Sarà il presidente Luigino Bolzan a portare il saluto ai presenti, illustrando poi a grandi linee quella che è stata la storia del glorioso sodalizio giallo-rosso, che ha visto transitare atleti come gli azzurri Tarcisio Burgnich, Stelio Nardin e Gianni Candussi, assieme ad altri che hanno militato in serie A come Franco Landri, Luigi Cumin, Giorgio Bernardis, Fulvio Zonch, Giorgetto Zoff e Luciano Russian, senza dimenticare che anche il compianto Enzo Bearzot, nel 1943 è stato tesserato per la Pro Romans e faceva parte della formazione giallo-rossa nel periodo della seconda guerra mondiale, quando a Romans, uno tra i pochi paesi, si è continuato a giocare a calcio. Ricordiamo che la Pro Romans è nata nel 1921 prendendo il posto della Società Sportiva Redenta, nata alla fine della prima guerra mondiale. A fondare la Pro Romans furono i maestri Antonio Vidani e Luigi Virgulin, assieme a Pietro Demartin, Giorgetto Candussi, Severino Valdemarin, allora podestà di Romans, Felice Valdemarin, Bruno Gandrus e Vittorio Candussi.
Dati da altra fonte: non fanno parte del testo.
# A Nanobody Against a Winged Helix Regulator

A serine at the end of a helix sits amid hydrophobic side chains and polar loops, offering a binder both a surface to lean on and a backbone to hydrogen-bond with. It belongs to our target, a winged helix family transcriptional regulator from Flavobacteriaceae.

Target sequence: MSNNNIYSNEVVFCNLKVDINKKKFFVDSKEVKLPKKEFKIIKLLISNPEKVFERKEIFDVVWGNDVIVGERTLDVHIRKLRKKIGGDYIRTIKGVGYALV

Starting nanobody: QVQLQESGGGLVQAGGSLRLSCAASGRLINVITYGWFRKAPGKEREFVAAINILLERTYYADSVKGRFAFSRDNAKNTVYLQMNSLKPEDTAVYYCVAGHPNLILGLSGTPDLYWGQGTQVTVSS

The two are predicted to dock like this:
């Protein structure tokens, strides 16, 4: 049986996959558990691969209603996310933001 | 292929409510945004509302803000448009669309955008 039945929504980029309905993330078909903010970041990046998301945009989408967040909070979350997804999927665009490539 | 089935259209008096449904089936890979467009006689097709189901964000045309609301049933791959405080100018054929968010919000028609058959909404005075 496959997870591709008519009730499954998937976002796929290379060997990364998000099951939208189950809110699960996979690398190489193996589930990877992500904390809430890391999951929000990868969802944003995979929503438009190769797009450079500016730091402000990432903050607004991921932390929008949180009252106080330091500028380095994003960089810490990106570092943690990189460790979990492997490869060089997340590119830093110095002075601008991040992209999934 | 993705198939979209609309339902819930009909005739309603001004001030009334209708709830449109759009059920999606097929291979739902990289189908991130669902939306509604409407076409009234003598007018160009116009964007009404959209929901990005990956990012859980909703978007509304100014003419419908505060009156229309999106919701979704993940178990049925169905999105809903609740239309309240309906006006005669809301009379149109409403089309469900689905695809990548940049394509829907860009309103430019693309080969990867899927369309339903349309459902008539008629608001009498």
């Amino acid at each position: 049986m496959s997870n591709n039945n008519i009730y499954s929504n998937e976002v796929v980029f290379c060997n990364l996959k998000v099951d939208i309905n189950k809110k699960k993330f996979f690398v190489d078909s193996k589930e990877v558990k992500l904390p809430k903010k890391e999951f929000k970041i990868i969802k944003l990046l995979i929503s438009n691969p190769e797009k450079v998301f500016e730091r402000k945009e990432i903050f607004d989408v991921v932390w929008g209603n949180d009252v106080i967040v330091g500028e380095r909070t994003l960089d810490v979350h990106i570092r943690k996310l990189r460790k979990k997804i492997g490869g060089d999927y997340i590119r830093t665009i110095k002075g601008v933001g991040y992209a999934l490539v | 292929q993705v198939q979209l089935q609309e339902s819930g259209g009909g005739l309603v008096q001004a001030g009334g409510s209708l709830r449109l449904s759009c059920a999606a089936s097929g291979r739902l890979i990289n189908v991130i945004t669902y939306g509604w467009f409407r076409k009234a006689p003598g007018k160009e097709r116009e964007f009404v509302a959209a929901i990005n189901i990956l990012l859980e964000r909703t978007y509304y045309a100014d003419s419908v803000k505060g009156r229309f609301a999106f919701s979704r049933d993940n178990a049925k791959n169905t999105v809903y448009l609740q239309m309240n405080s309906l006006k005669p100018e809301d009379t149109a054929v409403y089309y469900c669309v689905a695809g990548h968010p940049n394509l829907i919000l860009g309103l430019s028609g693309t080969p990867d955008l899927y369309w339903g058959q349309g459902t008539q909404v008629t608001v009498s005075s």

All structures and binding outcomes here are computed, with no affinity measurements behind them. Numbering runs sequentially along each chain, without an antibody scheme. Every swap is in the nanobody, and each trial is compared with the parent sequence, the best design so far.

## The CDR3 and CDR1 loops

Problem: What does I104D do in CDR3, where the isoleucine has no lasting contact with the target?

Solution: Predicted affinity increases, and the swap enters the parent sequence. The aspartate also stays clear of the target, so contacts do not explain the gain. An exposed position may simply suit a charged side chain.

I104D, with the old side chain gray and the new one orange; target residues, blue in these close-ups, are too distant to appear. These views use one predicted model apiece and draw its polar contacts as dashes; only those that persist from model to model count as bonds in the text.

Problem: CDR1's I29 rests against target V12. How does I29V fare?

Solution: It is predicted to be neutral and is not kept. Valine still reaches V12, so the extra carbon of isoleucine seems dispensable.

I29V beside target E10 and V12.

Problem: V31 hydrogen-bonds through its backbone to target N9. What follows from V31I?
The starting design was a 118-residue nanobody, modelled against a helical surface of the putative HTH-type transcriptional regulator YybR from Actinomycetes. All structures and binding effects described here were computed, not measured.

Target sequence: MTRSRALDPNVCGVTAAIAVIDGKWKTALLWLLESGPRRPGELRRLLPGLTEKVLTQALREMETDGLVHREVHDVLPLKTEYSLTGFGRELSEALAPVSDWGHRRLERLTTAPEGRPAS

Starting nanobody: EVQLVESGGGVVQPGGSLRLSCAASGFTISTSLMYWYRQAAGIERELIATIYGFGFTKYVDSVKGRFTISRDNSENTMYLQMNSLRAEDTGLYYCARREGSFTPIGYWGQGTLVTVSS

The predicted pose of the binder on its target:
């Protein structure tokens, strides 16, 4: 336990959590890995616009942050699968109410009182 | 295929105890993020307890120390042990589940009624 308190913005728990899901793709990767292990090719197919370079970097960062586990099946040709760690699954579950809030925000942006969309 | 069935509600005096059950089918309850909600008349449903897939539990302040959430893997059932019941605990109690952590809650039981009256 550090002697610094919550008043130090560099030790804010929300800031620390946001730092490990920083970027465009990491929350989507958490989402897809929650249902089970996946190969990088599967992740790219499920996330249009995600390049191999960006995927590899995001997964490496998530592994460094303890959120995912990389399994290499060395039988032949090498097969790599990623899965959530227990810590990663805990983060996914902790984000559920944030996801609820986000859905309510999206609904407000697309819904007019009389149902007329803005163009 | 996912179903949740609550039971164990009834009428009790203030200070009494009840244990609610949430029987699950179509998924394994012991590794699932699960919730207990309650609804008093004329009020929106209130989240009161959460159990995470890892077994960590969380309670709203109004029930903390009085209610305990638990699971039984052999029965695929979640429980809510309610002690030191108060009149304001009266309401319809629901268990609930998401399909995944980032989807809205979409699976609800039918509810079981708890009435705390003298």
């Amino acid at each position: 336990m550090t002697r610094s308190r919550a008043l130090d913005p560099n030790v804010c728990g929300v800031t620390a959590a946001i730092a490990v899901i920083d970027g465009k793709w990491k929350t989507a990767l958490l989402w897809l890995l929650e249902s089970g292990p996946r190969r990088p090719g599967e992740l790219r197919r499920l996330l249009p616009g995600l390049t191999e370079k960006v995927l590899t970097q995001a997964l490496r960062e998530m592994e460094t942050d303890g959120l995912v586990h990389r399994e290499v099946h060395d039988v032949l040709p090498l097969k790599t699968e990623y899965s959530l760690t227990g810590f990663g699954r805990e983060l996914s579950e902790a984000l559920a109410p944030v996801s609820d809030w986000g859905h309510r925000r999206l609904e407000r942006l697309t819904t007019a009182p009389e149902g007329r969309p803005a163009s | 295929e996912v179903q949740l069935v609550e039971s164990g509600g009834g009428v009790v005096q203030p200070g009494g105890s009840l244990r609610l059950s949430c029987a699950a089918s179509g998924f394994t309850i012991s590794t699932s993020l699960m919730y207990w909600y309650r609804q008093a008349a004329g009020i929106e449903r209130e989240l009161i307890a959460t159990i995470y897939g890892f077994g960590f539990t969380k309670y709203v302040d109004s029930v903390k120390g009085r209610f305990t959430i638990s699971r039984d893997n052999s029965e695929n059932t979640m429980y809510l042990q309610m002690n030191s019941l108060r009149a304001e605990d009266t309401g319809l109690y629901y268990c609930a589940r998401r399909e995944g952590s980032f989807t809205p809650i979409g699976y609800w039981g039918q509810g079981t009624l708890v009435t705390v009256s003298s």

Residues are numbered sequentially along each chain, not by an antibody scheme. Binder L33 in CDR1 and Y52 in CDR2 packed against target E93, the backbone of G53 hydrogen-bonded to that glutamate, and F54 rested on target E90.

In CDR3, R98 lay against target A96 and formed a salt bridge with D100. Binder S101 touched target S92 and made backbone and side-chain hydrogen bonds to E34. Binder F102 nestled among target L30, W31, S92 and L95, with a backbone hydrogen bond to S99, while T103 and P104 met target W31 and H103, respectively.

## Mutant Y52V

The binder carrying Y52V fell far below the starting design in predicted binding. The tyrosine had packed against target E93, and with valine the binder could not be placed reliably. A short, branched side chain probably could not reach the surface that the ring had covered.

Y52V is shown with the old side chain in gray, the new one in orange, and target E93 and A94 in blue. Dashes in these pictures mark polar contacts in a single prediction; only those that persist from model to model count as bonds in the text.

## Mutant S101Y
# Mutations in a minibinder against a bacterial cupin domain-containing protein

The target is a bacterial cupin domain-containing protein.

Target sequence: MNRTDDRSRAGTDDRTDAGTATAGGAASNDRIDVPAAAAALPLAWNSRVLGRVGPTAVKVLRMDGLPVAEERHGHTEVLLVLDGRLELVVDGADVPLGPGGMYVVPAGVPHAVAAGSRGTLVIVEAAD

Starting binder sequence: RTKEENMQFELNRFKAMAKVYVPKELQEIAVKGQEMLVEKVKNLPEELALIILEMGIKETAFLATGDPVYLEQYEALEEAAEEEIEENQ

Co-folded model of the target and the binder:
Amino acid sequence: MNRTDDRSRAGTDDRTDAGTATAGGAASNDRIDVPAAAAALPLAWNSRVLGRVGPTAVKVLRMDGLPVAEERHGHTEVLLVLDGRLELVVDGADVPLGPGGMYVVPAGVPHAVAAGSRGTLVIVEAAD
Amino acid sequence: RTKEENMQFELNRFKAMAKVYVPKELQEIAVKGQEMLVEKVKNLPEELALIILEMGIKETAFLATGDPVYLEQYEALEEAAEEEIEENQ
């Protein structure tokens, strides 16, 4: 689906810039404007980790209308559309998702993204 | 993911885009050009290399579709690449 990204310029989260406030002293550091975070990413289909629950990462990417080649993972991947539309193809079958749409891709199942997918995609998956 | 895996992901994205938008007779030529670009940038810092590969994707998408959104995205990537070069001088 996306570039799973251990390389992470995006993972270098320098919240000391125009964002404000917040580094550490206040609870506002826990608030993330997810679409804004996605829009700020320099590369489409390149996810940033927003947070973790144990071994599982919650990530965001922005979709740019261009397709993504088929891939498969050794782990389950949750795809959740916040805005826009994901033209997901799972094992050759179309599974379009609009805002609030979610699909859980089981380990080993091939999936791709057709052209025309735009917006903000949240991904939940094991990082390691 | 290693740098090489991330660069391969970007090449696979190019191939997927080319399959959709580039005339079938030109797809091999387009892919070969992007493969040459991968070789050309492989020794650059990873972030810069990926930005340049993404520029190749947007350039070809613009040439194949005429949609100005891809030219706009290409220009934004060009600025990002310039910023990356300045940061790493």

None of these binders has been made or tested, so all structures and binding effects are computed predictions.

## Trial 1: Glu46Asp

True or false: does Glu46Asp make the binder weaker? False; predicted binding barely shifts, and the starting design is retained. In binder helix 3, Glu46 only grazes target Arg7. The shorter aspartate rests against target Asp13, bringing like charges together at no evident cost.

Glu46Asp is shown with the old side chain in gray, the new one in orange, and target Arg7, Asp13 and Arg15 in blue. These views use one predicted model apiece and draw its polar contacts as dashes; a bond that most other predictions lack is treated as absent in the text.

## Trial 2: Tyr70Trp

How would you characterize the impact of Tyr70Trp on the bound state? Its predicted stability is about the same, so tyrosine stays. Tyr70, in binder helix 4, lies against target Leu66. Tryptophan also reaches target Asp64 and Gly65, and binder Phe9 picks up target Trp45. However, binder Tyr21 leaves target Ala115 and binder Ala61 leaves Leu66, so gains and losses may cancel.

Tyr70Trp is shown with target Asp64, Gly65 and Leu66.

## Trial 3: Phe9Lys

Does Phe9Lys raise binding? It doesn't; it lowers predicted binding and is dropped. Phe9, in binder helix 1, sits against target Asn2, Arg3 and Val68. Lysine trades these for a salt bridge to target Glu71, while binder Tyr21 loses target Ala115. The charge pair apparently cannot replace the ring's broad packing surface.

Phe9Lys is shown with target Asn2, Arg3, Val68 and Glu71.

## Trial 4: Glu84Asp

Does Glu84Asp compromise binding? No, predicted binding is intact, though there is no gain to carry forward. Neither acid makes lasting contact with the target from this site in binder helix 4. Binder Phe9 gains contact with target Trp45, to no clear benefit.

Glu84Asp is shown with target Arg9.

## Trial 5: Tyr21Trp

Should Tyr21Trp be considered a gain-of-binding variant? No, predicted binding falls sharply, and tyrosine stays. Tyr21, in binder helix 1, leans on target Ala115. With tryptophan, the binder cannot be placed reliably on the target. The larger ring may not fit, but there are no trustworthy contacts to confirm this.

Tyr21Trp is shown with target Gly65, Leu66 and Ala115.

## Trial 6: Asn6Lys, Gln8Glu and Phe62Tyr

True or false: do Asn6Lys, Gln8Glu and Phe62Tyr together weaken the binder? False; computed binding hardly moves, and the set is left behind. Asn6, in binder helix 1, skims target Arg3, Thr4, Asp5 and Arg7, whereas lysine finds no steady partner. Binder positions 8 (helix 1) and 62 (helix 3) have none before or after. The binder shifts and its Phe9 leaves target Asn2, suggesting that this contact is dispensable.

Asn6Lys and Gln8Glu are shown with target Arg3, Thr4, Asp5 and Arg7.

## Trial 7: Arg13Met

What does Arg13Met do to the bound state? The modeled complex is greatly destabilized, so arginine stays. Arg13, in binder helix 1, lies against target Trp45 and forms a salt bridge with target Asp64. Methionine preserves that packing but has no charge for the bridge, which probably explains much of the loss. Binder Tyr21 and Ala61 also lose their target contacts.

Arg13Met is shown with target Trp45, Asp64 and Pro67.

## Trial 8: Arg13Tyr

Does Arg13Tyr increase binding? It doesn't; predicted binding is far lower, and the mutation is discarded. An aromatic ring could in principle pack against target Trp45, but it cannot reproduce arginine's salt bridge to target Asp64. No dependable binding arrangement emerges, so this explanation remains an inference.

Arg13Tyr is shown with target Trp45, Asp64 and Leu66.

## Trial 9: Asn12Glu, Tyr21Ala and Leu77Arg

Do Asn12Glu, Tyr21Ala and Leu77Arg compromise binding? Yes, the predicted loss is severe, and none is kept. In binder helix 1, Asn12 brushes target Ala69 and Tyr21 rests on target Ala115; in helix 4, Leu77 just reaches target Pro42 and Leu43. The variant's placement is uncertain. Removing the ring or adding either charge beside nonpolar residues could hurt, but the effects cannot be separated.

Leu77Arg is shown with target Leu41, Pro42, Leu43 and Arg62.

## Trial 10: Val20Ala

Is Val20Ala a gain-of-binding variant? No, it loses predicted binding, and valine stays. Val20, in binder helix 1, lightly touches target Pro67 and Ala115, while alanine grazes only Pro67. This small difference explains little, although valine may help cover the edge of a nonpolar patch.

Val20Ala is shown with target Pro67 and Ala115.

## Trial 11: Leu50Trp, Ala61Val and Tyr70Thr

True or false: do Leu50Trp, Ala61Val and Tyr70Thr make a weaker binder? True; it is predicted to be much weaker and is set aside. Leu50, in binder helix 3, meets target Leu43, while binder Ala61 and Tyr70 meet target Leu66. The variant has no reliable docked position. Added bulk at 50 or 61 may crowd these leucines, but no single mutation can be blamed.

La foto più in là nel tempo che ricorda la storia della Pro Romans risale al 1919 e mostra l'atleta Rodolfo Dilena, nato nel 1900 e morto nel 1920 in seguito ad una polmonite. È ritratto nel giardino della Villa del Torre, forse in accostamento alla seconda formazione calcistica presente allora in paese, la "Società Sportiva Giuseppe Ferdinando del Torre", che nel 1925 cedette tutto alla Pro Romans.